▶ [Description of the task]:
Restate the whole listing exactly.

▶ [Material provided]:
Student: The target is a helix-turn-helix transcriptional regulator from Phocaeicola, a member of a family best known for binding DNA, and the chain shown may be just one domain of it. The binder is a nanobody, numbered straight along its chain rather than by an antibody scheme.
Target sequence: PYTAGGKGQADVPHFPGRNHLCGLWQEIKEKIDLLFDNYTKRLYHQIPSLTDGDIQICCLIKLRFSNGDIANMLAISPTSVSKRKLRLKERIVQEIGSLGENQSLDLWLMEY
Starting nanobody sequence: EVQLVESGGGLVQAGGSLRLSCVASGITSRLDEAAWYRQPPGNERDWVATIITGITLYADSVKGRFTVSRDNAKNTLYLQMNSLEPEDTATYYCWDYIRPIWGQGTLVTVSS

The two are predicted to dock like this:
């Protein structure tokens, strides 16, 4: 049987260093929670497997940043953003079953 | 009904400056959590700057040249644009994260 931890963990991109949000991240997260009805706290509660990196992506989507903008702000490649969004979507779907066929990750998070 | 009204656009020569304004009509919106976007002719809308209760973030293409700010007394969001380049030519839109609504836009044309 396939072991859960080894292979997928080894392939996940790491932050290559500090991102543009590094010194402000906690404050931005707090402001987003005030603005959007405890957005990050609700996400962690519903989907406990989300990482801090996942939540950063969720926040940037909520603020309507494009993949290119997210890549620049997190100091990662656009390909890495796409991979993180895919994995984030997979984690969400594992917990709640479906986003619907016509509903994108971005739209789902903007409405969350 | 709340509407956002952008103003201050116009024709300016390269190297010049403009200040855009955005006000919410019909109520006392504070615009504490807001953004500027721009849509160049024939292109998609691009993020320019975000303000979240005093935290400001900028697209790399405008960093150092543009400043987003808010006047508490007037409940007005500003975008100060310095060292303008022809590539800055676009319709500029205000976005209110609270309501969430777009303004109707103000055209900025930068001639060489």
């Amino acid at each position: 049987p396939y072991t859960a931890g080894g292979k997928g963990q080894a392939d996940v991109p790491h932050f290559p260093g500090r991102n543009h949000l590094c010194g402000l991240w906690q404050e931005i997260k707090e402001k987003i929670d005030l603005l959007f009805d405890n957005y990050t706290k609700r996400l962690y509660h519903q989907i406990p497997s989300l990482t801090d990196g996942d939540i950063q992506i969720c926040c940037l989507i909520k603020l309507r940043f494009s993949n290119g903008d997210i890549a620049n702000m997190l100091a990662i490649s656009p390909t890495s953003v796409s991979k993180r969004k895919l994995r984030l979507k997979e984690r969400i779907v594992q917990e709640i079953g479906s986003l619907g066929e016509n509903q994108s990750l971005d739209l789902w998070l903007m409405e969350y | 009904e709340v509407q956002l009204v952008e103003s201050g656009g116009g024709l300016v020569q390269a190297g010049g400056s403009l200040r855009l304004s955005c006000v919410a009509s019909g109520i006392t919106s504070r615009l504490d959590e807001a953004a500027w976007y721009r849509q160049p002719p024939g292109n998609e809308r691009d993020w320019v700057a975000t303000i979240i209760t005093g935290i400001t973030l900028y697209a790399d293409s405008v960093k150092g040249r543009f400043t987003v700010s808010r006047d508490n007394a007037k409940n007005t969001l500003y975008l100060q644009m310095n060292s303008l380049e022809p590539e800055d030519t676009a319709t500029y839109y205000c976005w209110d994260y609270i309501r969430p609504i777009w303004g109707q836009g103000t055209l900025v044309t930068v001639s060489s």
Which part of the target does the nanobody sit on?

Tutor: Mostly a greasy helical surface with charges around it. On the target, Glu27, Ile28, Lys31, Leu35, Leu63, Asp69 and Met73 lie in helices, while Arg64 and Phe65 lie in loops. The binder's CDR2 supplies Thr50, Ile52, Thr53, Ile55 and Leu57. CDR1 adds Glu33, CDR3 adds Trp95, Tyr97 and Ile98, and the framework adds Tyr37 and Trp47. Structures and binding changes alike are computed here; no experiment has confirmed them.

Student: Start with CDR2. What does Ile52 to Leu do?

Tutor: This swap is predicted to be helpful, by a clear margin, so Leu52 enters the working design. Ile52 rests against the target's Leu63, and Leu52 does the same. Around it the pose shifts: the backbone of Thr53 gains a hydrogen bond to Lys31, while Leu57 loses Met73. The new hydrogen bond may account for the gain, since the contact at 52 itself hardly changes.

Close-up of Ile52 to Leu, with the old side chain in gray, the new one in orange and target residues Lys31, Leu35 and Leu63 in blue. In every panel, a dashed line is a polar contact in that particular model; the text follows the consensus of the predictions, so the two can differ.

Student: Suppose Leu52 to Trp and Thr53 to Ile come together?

▶ [Result]:
Student: The target is a helix-turn-helix transcriptional regulator from Phocaeicola, a member of a family best known for binding DNA, and the chain shown may be just one domain of it. The binder is a nanobody, numbered straight along its chain rather than by an antibody scheme.
Target sequence: PYTAGGKGQADVPHFPGRNHLCGLWQEIKEKIDLLFDNYTKRLYHQIPSLTDGDIQICCLIKLRFSNGDIANMLAISPTSVSKRKLRLKERIVQEIGSLGENQSLDLWLMEY
Starting nanobody sequence: EVQLVESGGGLVQAGGSLRLSCVASGITSRLDEAAWYRQPPGNERDWVATIITGITLYADSVKGRFTVSRDNAKNTLYLQMNSLEPEDTATYYCWDYIRPIWGQGTLVTVSS

The two are predicted to dock like this:
């Protein structure tokens, strides 16, 4: 049987260093929670497997940043953003079953 | 009904400056959590700057040249644009994260 931890963990991109949000991240997260009805706290509660990196992506989507903008702000490649969004979507779907066929990750998070 | 009204656009020569304004009509919106976007002719809308209760973030293409700010007394969001380049030519839109609504836009044309 396939072991859960080894292979997928080894392939996940790491932050290559500090991102543009590094010194402000906690404050931005707090402001987003005030603005959007405890957005990050609700996400962690519903989907406990989300990482801090996942939540950063969720926040940037909520603020309507494009993949290119997210890549620049997190100091990662656009390909890495796409991979993180895919994995984030997979984690969400594992917990709640479906986003619907016509509903994108971005739209789902903007409405969350 | 709340509407956002952008103003201050116009024709300016390269190297010049403009200040855009955005006000919410019909109520006392504070615009504490807001953004500027721009849509160049024939292109998609691009993020320019975000303000979240005093935290400001900028697209790399405008960093150092543009400043987003808010006047508490007037409940007005500003975008100060310095060292303008022809590539800055676009319709500029205000976005209110609270309501969430777009303004109707103000055209900025930068001639060489």
């Amino acid at each position: 049987p396939y072991t859960a931890g080894g292979k997928g963990q080894a392939d996940v991109p790491h932050f290559p260093g500090r991102n543009h949000l590094c010194g402000l991240w906690q404050e931005i997260k707090e402001k987003i929670d005030l603005l959007f009805d405890n957005y990050t706290k609700r996400l962690y509660h519903q989907i406990p497997s989300l990482t801090d990196g996942d939540i950063q992506i969720c926040c940037l989507i909520k603020l309507r940043f494009s993949n290119g903008d997210i890549a620049n702000m997190l100091a990662i490649s656009p390909t890495s953003v796409s991979k993180r969004k895919l994995r984030l979507k997979e984690r969400i779907v594992q917990e709640i079953g479906s986003l619907g066929e016509n509903q994108s990750l971005d739209l789902w998070l903007m409405e969350y | 009904e709340v509407q956002l009204v952008e103003s201050g656009g116009g024709l300016v020569q390269a190297g010049g400056s403009l200040r855009l304004s955005c006000v919410a009509s019909g109520i006392t919106s504070r615009l504490d959590e807001a953004a500027w976007y721009r849509q160049p002719p024939g292109n998609e809308r691009d993020w320019v700057a975000t303000i979240i209760t005093g935290i400001t973030l900028y697209a790399d293409s405008v960093k150092g040249r543009f400043t987003v700010s808010r006047d508490n007394a007037k409940n007005t969001l500003y975008l100060q644009m310095n060292s303008l380049e022809p590539e800055d030519t676009a319709t500029y839109y205000c976005w209110d994260y609270i309501r969430p609504i777009w303004g109707q836009g103000t055209l900025v044309t930068v001639s060489s």
Which part of the target does the nanobody sit on?

Tutor: Mostly a greasy helical surface with charges around it. On the target, Glu27, Ile28, Lys31, Leu35, Leu63, Asp69 and Met73 lie in helices, while Arg64 and Phe65 lie in loops. The binder's CDR2 supplies Thr50, Ile52, Thr53, Ile55 and Leu57. CDR1 adds Glu33, CDR3 adds Trp95, Tyr97 and Ile98, and the framework adds Tyr37 and Trp47. Structures and binding changes alike are computed here; no experiment has confirmed them.

Student: Start with CDR2. What does Ile52 to Leu do?

Tutor: This swap is predicted to be helpful, by a clear margin, so Leu52 enters the working design. Ile52 rests against the target's Leu63, and Leu52 does the same. Around it the pose shifts: the backbone of Thr53 gains a hydrogen bond to Lys31, while Leu57 loses Met73. The new hydrogen bond may account for the gain, since the contact at 52 itself hardly changes.

Close-up of Ile52 to Leu, with the old side chain in gray, the new one in orange and target residues Lys31, Leu35 and Leu63 in blue. In every panel, a dashed line is a polar contact in that particular model; the text follows the consensus of the predictions, so the two can differ.

Student: Suppose Leu52 to Trp and Thr53 to Ile come together?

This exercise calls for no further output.